WHAT YOU NEED TO DO: Using the entries that follow, establish how many lines contain the word "family" and give only that figure.

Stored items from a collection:

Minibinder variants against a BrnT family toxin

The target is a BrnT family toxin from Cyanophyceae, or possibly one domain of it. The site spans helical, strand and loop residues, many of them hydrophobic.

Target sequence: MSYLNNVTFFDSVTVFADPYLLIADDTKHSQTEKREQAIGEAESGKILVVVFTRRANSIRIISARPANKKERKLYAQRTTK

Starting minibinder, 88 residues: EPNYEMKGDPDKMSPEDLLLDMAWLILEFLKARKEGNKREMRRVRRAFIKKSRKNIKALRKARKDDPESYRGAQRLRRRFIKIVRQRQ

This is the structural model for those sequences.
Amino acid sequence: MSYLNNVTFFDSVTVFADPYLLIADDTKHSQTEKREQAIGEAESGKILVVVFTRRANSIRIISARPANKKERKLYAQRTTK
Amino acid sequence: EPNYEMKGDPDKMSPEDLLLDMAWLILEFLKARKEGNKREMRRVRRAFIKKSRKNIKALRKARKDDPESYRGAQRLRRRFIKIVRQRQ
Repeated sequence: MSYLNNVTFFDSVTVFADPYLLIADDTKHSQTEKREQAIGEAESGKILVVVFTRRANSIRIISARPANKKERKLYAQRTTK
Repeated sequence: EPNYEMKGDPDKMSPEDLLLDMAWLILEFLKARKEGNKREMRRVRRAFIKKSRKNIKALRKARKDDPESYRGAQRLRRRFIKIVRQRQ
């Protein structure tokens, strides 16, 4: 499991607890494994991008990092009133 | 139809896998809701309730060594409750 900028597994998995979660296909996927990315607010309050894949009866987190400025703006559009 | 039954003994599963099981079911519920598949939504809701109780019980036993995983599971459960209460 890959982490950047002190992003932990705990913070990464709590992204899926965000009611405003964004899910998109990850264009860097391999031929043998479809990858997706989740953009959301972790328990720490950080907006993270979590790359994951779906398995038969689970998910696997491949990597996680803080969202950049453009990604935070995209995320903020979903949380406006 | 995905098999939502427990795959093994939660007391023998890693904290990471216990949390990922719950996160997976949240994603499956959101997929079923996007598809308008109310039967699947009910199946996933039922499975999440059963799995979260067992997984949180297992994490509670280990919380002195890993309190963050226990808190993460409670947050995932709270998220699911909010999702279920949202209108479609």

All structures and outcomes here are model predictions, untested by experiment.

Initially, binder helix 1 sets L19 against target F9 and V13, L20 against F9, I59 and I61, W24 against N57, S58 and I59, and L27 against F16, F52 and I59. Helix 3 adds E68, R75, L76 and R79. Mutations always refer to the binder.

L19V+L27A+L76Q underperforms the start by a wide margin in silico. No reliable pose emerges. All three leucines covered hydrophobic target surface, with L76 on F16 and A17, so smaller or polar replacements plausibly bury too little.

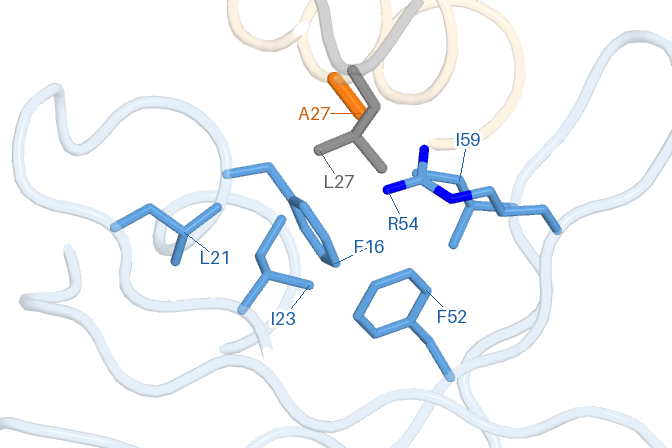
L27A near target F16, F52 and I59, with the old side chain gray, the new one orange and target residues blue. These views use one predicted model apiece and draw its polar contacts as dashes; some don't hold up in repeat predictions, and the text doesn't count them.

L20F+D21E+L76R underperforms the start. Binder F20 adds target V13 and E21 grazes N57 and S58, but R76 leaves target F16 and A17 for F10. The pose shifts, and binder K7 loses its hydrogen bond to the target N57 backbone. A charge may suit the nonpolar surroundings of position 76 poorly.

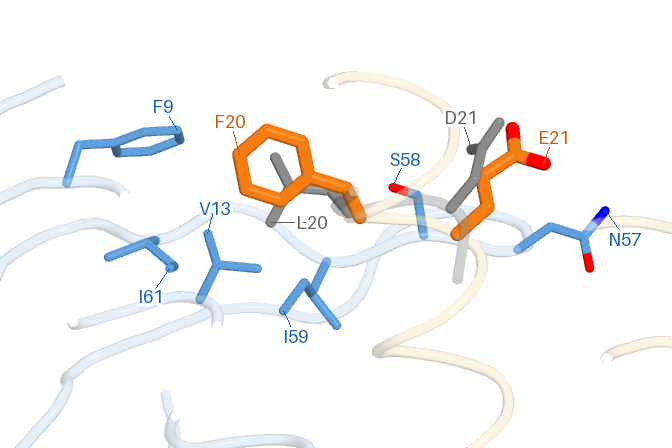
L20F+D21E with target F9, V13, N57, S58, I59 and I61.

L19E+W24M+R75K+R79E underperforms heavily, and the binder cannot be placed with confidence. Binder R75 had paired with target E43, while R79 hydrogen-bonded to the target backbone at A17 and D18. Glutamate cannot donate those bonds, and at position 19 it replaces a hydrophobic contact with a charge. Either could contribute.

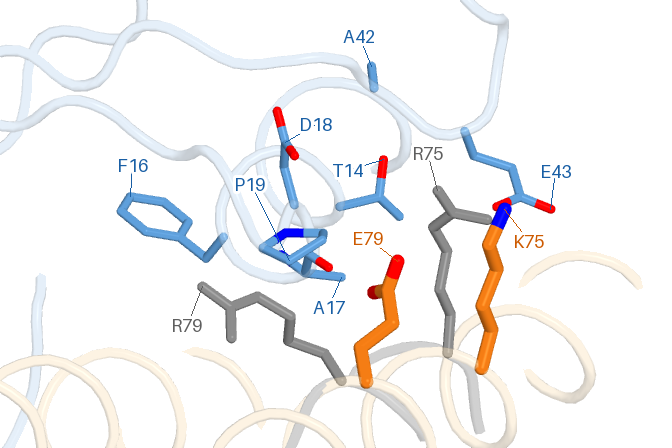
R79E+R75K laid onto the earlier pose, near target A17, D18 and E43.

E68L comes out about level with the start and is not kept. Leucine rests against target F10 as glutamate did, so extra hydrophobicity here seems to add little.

FINISHED TASK: 2